Regarding the corrosion and crumbling of the open internet, Social coding commons is based on the notion that if the technology base and ecosystem must be commons based to avoid that. The problem with “open internet”, same as with “open source”, is that it is also open to the bad actors.
Sideways related to “corrosion”, I do make a clear distinction between “social networking” and “social media”, where the latter is a subset of the first and refers to the typical broadcast media or mass social media we have today (also on the fediverse, first generation). If it is up to me we’ll enter a new generation of social networking soon, where there is a much more modest role for broadcast channels that fit more naturally to people’s everyday’s life. Today there was a nice article discussed on HN that aligns to my thoughts here..
Quoting from the article, which was written by James O’Sullivan..

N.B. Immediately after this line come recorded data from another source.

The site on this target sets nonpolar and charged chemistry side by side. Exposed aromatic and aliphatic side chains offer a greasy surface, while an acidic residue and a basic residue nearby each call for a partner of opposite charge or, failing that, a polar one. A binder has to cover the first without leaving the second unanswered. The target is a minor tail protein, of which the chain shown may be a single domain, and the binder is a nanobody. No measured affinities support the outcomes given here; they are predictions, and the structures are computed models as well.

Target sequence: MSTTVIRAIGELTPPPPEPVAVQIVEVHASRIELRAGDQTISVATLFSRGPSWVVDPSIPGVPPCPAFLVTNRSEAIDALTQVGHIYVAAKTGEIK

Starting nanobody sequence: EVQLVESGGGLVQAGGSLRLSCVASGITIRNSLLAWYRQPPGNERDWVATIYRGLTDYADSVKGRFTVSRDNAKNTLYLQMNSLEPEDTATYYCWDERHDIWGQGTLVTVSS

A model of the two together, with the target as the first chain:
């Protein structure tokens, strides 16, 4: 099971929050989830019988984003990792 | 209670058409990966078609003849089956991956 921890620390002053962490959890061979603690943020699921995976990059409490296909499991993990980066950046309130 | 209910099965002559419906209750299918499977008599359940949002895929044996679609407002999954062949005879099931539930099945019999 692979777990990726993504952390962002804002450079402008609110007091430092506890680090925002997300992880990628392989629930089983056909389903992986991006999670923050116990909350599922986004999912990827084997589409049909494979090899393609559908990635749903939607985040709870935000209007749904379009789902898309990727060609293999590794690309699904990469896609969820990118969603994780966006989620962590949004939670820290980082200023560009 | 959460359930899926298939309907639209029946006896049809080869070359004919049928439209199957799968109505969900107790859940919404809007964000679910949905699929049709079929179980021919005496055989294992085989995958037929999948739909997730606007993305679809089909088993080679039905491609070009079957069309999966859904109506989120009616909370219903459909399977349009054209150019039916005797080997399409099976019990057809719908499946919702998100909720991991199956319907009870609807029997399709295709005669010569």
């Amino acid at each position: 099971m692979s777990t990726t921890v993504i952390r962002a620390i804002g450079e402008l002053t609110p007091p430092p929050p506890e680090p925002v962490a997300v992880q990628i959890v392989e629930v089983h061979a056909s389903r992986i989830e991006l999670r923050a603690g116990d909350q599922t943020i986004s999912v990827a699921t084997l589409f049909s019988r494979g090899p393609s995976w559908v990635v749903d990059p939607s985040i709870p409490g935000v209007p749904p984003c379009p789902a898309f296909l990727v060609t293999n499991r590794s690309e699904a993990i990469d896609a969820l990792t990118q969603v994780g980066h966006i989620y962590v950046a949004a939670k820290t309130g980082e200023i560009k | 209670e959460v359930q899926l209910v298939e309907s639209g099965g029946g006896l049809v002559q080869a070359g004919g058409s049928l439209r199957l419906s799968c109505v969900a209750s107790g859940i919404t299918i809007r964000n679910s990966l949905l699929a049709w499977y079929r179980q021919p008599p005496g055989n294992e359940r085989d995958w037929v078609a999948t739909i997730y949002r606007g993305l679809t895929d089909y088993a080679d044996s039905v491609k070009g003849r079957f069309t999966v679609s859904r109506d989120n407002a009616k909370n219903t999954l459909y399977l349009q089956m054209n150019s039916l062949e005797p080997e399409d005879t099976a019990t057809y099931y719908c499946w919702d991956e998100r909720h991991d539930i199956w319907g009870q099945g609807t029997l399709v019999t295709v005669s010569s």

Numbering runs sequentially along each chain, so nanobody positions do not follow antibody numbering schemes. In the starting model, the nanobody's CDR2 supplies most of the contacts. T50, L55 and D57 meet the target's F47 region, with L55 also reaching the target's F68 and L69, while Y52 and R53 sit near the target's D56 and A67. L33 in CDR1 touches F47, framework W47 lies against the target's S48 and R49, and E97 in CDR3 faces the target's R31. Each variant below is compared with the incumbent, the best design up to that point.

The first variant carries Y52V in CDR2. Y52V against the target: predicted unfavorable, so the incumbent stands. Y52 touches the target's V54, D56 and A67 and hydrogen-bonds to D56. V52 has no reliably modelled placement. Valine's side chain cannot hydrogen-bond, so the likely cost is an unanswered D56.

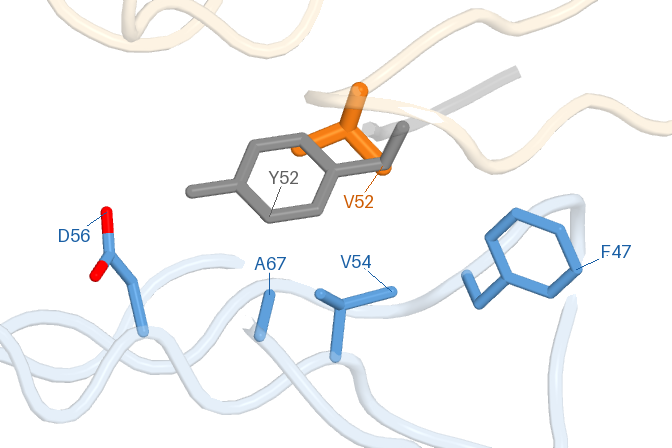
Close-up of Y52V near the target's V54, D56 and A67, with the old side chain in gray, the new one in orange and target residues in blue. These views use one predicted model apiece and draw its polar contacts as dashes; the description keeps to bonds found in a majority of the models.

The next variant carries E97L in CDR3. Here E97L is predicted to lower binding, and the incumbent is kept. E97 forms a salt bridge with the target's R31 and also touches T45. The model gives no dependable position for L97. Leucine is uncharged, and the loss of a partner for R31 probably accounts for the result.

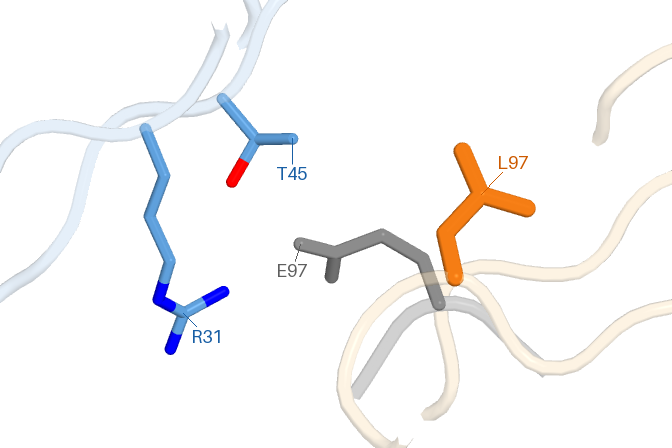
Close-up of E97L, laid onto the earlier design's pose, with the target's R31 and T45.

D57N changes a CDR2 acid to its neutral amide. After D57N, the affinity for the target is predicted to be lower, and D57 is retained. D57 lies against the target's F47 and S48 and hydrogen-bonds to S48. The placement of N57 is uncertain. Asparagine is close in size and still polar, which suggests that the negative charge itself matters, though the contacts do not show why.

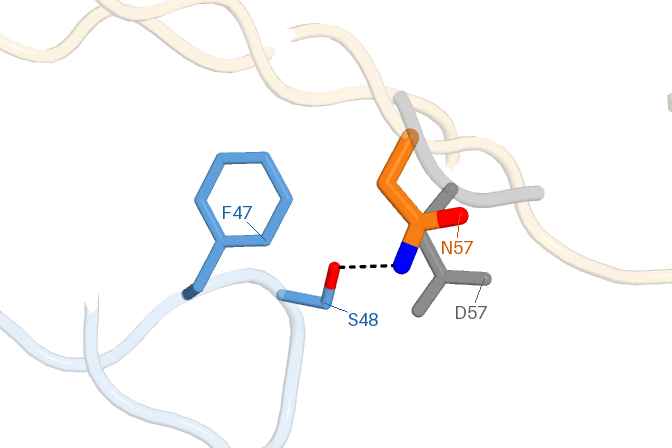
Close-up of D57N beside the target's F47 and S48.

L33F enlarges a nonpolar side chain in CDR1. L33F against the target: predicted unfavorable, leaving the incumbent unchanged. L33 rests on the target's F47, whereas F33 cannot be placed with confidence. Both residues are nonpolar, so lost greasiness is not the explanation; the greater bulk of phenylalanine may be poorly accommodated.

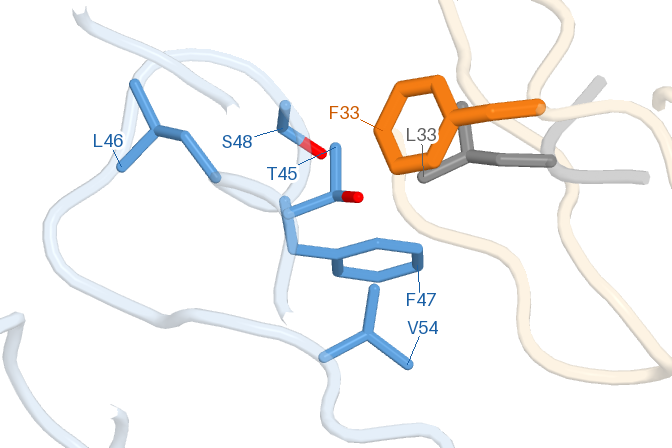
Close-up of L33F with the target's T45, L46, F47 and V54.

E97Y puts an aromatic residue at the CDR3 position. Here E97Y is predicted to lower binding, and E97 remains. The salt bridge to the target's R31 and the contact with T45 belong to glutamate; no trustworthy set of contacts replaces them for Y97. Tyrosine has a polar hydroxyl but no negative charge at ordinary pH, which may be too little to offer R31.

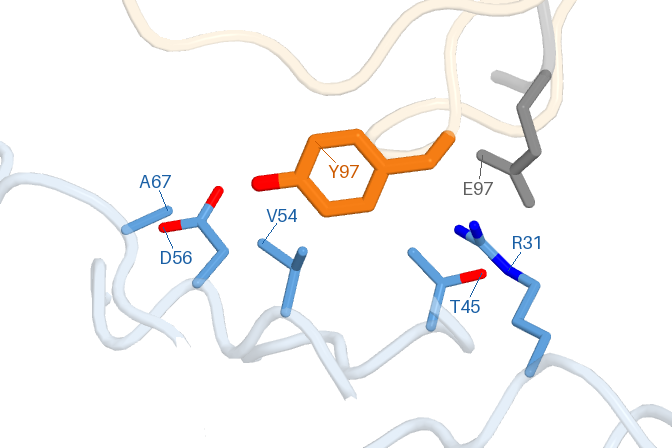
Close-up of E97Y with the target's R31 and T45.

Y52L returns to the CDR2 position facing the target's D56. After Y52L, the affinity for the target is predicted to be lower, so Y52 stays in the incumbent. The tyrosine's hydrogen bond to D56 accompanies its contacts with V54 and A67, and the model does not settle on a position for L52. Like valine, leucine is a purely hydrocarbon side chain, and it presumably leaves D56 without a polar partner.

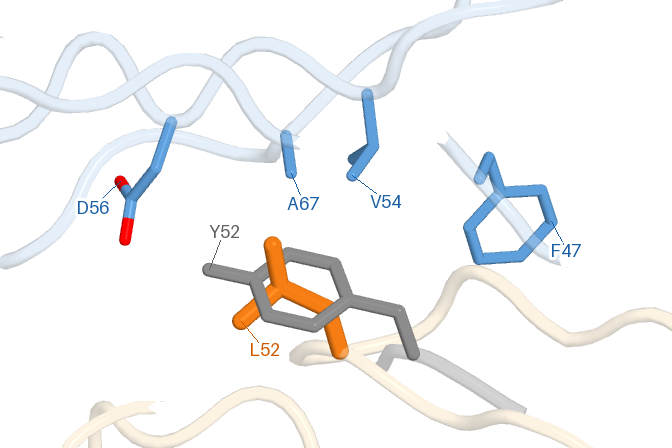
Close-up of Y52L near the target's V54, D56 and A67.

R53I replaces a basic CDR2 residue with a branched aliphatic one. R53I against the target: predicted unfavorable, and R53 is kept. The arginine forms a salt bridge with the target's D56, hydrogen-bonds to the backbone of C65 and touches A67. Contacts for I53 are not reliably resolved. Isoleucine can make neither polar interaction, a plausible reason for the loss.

Architectures Of Intention
The successor to mass social media is, as already noted, emerging not as a single platform, but as a scattering of alleyways, salons, encrypted lounges and federated town squares — those little gardens.
Maybe today’s major social media platforms will find new ways to hold the gaze of the masses, or maybe they will continue to decline in relevance, lingering like derelict shopping centers or a dying online game, haunted by bots and the echo of once‑human chatter. Occasionally we may wander back, out of habit or nostalgia, or to converse once more as a crowd, among the ruins. But as social media collapses on itself, the future points to a quieter, more fractured, more human web, something that no longer promises to be everything, everywhere, for everyone.
This is a good thing. Group chats and invite‑only circles are where context and connection survive. These are spaces defined less by scale than by shared understanding, where people no longer perform for an algorithmic audience but speak in the presence of chosen others. Messaging apps like Signal are quietly becoming dominant infrastructures for digital social life, not because they promise discovery, but because they don’t. In these spaces, a message often carries more meaning because it is usually directed, not broadcast.
The top comment on HN highlights a big opportunity and the weak spot (or Achilles Heel even?) of AI madness: Throwing yet more tech to try to bridge the huge gap that exists between tech and people + society. Humans are experts in this field, whereas AI is just cold hard machinery. Here is the comment..
When social media emerged, I remember how excited I was how it could connect like-minded people around the world. Now in 2025, the leader of the biggest platforms is talking about making people less lonely by connecting them to AI chatbots instead of making people find one another. That just feels like a huge lost potential.